Traders do not expect much discussion of the dollar around G-20, but there are expectations the group, which meets starting Thursday will look at financial markets reform and regulation. There have been reports the G-20 will talk collectively of exit strategies from the government programs that propped up financial markets and stimulated the global economy. Trade will also be a topic next week, after signs of a trade spat between the U.S. and China.
"It's not what's done that counts right now. It's what's said. I think we should expect some platitudes, and some signs that the leading countries are not at war with each other," said Marc Chandler, chief currency strategist at Brown Brothers Harriman.
Oil rose nearly 4 percent for the week to $72.04 per barrel, while natural gas jumped 27 percent to $3.778 per million BTUs. Gold was volatile, but ended the week up just 0.4 percent to $1009.20 per troy ounce.

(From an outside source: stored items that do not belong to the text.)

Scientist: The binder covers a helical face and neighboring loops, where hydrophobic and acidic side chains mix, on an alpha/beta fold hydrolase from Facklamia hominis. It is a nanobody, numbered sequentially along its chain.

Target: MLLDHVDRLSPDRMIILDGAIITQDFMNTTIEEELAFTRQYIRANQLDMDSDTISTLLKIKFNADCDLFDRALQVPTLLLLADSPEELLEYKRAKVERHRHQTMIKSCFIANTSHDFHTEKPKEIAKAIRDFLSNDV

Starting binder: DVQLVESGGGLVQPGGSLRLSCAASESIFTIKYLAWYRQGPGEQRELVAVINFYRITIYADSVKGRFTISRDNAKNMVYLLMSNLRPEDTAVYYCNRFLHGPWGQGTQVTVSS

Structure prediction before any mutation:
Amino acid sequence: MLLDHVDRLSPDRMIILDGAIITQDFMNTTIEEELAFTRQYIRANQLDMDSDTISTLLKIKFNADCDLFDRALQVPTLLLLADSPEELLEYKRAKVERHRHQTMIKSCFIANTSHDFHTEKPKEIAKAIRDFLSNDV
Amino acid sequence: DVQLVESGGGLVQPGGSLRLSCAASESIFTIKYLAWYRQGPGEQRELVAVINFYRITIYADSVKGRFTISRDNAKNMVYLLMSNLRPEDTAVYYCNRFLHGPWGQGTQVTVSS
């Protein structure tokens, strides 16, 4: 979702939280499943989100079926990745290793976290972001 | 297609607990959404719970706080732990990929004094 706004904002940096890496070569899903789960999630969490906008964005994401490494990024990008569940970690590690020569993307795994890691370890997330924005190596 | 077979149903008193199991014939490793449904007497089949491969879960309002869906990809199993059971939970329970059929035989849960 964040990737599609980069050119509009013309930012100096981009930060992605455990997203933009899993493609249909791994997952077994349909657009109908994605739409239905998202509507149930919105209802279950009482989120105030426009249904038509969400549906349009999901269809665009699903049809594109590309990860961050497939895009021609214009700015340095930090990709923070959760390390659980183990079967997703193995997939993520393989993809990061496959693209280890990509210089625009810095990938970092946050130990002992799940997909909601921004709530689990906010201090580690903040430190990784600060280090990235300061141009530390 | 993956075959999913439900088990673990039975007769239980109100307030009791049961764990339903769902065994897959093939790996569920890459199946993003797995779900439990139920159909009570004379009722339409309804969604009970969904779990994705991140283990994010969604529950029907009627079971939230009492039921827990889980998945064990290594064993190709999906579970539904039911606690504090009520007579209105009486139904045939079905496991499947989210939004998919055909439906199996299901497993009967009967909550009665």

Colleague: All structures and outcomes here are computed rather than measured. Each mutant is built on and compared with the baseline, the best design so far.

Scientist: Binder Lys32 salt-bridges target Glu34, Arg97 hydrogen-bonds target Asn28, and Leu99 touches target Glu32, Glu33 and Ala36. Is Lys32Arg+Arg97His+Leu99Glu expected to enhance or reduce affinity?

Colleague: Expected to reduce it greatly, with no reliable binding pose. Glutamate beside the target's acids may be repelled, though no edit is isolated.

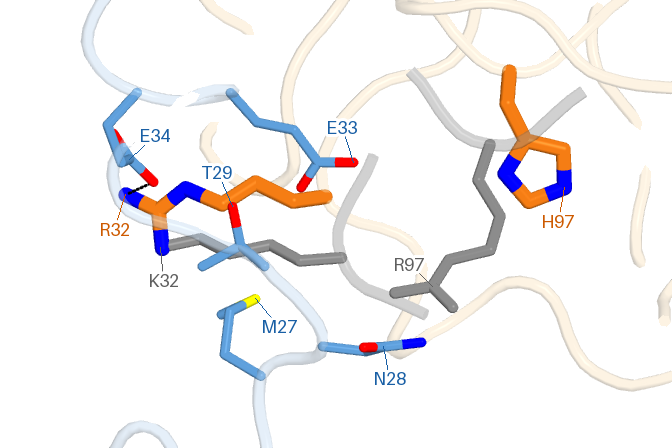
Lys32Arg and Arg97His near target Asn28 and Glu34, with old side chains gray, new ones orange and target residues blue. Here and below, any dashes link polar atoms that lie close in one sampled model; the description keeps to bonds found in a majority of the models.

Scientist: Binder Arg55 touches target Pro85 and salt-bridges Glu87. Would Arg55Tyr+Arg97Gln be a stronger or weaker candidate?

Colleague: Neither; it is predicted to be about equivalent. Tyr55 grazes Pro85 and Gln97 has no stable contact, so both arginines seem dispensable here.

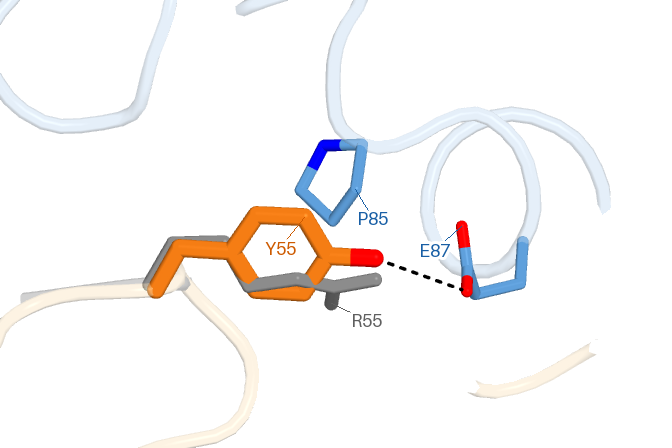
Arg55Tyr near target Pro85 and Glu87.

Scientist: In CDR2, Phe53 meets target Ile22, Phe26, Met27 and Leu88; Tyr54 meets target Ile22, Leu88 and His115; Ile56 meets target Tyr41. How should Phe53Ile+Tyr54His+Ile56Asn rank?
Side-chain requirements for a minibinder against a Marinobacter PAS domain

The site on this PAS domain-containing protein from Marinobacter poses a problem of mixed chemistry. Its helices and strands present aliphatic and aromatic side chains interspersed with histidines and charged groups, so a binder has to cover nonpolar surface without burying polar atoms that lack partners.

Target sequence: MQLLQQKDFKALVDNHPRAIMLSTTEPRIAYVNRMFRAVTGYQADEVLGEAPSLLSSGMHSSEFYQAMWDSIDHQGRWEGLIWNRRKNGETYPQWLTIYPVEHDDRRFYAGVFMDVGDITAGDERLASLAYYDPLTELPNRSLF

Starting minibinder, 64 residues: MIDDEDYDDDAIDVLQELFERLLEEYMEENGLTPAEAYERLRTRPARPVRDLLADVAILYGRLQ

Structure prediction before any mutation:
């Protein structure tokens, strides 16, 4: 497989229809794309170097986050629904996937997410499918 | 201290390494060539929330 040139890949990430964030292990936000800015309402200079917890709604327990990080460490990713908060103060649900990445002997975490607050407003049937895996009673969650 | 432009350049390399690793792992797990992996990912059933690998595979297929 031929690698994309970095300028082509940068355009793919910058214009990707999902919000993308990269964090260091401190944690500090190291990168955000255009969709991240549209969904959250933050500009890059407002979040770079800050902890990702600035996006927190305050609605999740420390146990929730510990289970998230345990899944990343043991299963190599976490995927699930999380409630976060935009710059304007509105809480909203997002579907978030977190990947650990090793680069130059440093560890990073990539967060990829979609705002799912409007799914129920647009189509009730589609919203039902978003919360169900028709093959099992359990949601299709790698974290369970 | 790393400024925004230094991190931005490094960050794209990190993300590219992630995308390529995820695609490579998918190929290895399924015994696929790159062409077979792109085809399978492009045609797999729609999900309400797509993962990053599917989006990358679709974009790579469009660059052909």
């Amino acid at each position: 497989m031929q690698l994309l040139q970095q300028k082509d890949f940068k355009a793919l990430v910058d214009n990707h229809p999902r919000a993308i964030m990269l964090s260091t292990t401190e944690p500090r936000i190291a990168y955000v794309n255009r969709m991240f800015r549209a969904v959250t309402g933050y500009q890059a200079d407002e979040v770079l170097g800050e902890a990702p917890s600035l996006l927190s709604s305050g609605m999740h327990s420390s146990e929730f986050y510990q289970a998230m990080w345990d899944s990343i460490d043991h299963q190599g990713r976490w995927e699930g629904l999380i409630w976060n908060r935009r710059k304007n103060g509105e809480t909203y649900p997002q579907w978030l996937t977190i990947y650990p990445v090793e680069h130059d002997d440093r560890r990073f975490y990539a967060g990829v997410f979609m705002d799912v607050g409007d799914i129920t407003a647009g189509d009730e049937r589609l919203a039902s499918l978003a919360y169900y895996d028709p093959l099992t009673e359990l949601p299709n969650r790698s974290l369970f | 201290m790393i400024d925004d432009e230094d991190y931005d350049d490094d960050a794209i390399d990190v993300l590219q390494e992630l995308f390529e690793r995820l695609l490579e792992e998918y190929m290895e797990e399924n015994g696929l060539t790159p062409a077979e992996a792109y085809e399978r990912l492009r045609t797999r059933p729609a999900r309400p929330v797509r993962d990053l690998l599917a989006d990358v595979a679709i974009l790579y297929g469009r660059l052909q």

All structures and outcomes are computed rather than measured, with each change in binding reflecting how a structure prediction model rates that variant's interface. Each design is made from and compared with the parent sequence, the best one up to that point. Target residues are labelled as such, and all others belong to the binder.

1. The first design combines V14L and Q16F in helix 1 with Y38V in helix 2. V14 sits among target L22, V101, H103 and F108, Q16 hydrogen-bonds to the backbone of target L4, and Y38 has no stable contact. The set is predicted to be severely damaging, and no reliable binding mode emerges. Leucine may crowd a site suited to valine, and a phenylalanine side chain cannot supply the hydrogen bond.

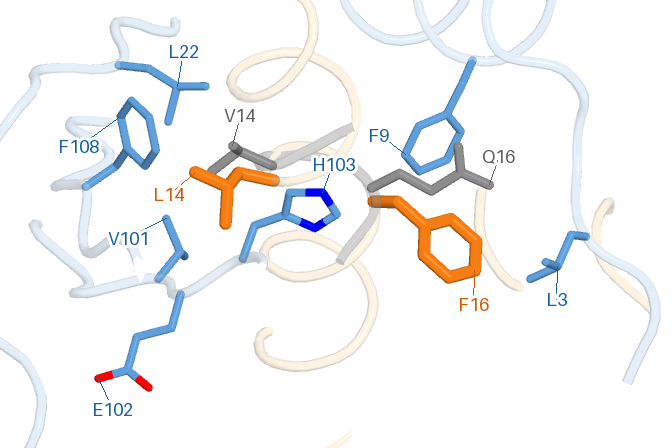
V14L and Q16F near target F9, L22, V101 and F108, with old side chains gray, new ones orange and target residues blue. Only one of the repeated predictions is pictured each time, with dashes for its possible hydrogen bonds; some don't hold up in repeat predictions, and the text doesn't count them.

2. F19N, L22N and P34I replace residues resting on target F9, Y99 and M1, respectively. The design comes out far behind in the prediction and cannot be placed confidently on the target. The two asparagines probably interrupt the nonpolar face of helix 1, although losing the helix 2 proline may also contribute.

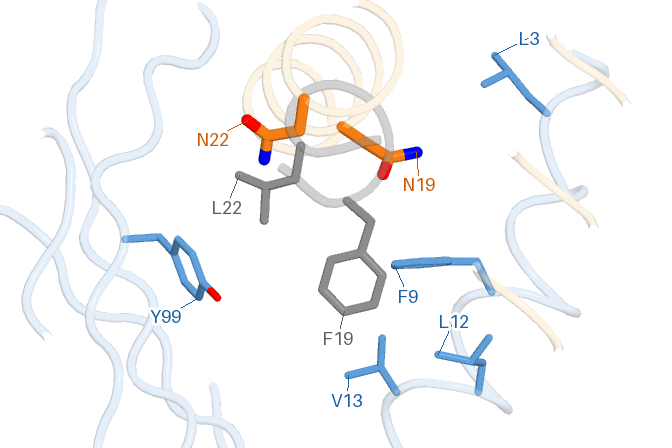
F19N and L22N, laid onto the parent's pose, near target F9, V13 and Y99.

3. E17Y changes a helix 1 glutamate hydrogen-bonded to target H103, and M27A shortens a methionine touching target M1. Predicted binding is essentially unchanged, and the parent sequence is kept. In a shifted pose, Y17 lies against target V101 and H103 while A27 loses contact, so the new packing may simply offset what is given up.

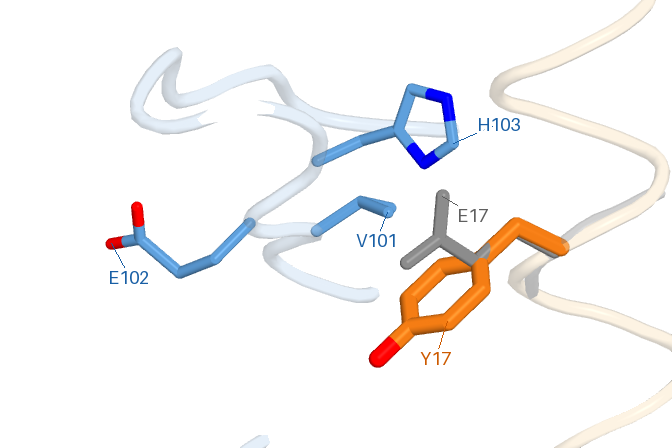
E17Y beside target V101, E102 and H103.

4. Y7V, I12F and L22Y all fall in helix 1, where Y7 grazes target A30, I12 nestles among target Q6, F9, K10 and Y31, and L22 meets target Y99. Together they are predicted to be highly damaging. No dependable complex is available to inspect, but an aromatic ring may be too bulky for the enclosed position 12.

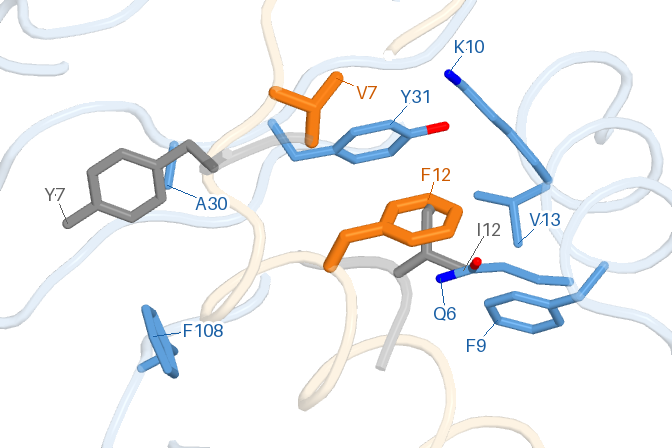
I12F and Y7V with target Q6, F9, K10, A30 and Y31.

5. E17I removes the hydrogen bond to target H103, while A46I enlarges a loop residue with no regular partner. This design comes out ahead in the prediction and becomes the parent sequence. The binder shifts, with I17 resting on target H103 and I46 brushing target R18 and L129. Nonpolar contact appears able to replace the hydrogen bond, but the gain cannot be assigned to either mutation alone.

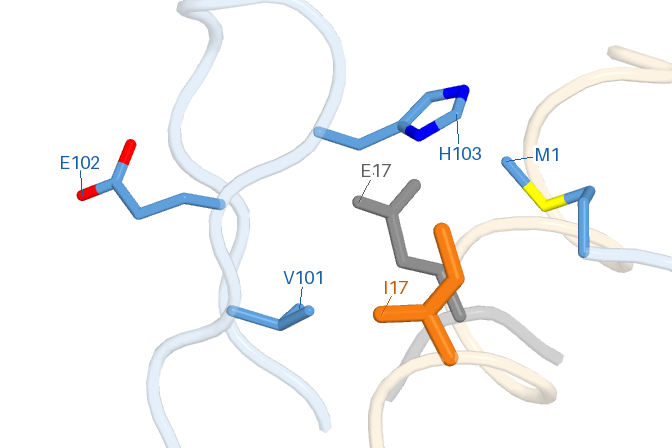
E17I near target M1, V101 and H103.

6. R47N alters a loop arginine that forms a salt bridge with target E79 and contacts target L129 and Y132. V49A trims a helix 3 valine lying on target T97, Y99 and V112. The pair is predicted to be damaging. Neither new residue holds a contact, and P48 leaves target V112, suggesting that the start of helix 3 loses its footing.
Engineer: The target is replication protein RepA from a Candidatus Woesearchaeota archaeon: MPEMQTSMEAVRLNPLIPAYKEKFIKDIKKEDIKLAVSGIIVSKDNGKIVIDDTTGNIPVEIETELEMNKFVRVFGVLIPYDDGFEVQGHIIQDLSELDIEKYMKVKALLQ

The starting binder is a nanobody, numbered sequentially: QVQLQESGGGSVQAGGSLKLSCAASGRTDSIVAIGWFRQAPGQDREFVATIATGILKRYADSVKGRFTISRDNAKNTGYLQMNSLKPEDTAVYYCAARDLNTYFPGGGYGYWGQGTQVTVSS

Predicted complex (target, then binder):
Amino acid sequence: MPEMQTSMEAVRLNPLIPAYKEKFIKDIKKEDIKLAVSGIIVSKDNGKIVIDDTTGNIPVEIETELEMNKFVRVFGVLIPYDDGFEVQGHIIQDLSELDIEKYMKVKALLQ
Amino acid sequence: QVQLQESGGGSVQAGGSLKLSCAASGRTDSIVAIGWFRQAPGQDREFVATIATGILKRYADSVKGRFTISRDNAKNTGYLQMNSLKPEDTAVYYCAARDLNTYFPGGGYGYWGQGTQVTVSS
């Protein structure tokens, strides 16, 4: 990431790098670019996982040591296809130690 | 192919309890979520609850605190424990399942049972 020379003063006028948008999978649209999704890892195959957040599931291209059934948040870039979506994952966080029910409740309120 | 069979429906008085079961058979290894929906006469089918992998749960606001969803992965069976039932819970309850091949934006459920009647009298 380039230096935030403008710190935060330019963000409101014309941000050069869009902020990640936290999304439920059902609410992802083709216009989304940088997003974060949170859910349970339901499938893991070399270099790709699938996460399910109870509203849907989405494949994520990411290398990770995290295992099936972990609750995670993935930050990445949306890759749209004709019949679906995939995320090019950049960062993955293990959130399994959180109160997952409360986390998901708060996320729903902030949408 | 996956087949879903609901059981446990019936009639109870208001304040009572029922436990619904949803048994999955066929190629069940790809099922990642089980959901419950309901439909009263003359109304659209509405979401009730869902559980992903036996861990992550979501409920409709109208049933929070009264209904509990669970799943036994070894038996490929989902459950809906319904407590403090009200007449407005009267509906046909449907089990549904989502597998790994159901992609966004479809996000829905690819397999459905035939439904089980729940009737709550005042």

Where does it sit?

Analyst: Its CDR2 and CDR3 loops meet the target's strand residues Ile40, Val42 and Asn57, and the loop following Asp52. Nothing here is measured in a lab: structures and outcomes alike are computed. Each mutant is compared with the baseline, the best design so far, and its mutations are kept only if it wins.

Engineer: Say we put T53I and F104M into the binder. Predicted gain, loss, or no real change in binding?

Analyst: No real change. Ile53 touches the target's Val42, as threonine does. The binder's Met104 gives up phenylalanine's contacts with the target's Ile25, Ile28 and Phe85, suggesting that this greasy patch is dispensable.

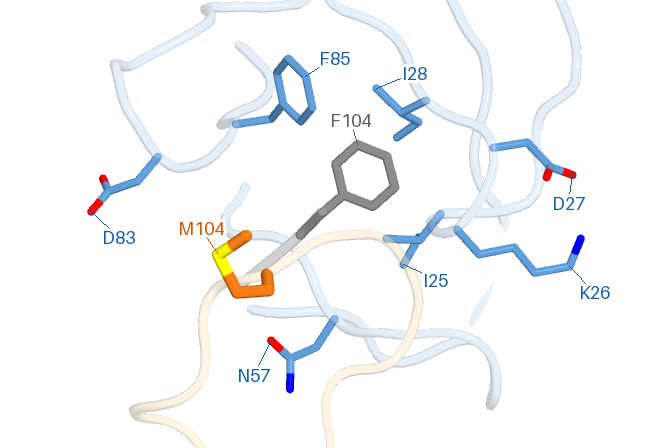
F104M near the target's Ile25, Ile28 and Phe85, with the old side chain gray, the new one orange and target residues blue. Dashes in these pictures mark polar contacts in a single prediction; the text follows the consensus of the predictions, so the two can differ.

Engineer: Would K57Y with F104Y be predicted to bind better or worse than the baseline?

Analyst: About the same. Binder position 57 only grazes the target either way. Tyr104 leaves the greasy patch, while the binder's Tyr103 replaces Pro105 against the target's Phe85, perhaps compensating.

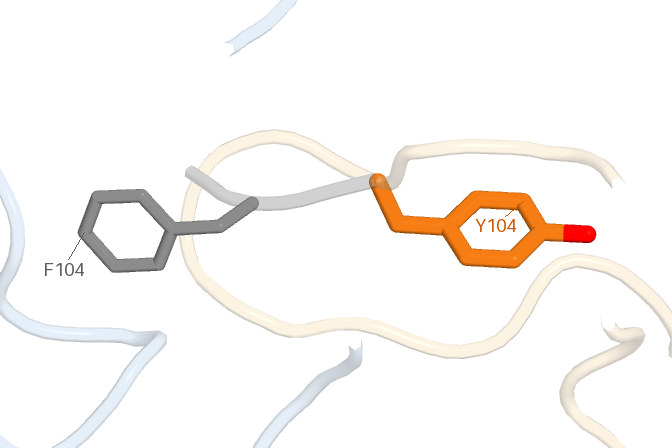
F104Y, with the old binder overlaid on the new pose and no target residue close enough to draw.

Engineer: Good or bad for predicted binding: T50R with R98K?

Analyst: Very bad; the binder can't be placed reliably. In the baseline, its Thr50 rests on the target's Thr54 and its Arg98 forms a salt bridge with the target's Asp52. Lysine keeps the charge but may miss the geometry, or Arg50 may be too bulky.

Oil traders will be watching the U.N. mid-week when President Obama and Iran's President Mahmoud Ahmadinejad speak to the general assembly Wednesday.
More Upside from Industrials?
Economic data in the past week surprised to the upside, for the most part, and Fed Chairman Ben Bernanke encouraged investors with his comment that the recession may be over from a technical standpoint. Economists have increasingly boosted their GDP forecasts, and Barclay's economists Friday raised their forecast for first quarter GDP to 5 percent.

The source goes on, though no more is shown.